We did not celebrate on his actual birthday.
I did it a couple days before since I was in the Bahamas on his actual birthday.
But for all the guilt I was/am still having for forgetting to make him a cake last year, I had cake for him this year.
His 35th birthday.
My wedding photographer and friend, Scoobie, helped me make a slideshow on DVD of the zillion candid shots I have of Roger over our three years together.
It was beautiful and I will keep it along with all the other slideshows Scoobie has made for us/me.

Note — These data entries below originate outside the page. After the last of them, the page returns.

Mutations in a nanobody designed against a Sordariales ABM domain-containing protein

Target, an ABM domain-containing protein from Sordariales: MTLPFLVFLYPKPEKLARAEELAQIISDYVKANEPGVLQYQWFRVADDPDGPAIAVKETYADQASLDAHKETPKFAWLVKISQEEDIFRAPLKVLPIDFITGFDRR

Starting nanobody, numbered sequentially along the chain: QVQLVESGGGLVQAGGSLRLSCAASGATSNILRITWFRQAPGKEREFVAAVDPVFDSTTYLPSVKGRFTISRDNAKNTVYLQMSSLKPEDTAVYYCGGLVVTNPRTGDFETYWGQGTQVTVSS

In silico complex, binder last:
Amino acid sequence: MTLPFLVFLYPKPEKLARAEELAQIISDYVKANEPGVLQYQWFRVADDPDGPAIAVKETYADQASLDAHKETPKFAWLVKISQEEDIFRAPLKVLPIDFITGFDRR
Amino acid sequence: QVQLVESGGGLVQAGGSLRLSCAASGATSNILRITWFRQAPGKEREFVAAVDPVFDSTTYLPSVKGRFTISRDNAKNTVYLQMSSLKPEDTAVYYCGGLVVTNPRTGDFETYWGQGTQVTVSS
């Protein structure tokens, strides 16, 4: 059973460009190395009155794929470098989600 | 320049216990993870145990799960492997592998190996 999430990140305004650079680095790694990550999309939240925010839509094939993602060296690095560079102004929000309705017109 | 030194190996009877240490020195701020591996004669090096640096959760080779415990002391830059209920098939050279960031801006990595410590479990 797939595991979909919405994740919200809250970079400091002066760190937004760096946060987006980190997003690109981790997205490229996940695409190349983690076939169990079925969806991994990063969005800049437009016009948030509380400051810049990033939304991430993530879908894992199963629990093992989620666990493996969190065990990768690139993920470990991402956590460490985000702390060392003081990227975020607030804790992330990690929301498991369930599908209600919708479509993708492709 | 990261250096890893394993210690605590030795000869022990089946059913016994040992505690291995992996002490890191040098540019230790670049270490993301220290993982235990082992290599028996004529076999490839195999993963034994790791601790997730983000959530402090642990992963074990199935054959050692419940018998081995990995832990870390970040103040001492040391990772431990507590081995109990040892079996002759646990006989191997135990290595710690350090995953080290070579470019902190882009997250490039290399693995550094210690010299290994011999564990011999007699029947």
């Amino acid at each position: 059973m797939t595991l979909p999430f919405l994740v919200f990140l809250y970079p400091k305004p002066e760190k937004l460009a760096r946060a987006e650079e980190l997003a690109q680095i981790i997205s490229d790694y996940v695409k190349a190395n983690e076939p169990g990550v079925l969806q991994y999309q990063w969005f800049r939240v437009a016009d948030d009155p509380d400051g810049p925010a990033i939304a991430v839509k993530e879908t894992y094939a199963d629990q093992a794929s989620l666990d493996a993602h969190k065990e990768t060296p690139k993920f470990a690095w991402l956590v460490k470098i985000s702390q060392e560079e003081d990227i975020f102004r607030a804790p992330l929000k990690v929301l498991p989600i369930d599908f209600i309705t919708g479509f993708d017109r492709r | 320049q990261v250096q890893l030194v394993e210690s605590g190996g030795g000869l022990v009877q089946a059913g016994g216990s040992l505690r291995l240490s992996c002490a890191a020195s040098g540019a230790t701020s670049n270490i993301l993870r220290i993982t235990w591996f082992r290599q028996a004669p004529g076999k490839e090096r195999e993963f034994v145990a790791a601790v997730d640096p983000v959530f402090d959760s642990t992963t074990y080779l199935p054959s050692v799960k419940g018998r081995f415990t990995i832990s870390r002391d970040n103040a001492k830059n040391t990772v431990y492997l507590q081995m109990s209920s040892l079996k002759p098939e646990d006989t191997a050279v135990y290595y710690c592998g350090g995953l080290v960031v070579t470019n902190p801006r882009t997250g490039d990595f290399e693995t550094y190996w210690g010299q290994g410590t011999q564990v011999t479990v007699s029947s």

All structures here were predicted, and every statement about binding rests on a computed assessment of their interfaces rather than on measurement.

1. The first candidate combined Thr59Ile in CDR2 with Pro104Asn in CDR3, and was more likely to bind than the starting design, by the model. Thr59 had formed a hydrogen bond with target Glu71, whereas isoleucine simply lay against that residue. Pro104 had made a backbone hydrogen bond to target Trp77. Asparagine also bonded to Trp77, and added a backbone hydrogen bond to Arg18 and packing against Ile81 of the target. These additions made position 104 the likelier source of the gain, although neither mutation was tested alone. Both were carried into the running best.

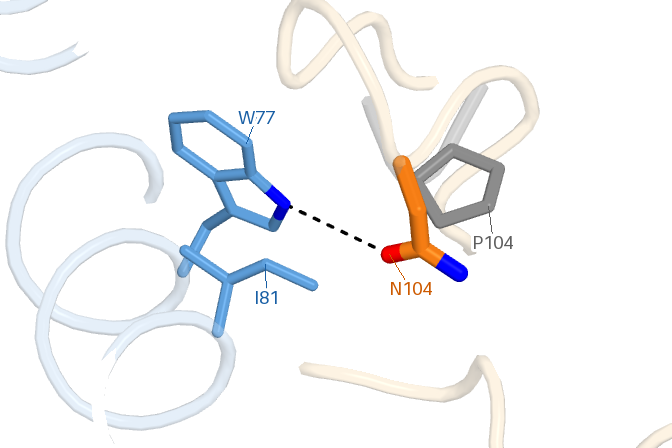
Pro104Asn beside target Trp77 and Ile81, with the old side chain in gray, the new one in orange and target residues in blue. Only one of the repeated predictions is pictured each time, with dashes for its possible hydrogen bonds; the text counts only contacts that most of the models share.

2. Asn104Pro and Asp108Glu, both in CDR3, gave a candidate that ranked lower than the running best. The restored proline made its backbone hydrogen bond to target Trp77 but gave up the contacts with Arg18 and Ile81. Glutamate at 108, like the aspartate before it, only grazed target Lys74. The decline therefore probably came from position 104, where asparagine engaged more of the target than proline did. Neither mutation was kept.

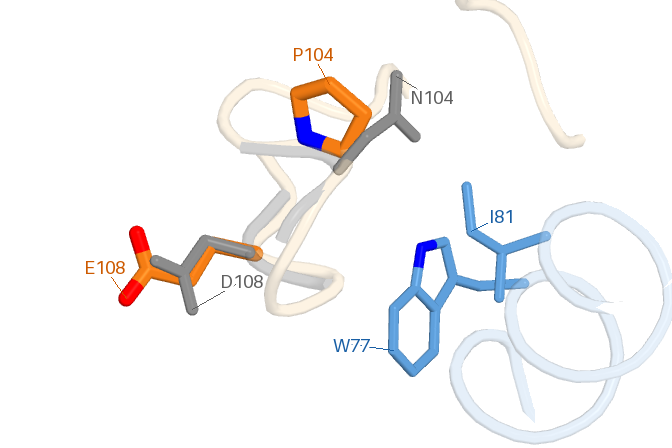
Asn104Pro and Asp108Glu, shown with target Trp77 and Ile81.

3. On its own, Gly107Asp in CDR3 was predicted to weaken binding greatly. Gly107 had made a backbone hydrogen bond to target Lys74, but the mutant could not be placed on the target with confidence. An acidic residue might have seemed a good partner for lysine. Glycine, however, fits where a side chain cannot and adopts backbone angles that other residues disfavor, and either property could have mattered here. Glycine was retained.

Mr. X and I prepared some finger foods.
[Mr. X was so great at helping me at something for Roger. So great at keeping me on track. So great at distracting me. So great at helping me host a party for my dead husband.]
Courtney made an amazing birthday cake.
With layers. Roger loved layered cakes.
My other amazing friends brought over some more food.
It was nice.
I was doing well.
At least for the most part.
At least on the surface.
Courtney started to cut the cake.
The tears started to fall.
He was suppose to be here.
Celebrating with our friends.
I sat and watched as each slice was cut and then delivered to my friends.
I sat in a chair alone.
I know no one knew what to do.
Mr. X was not sure of his appropriate place.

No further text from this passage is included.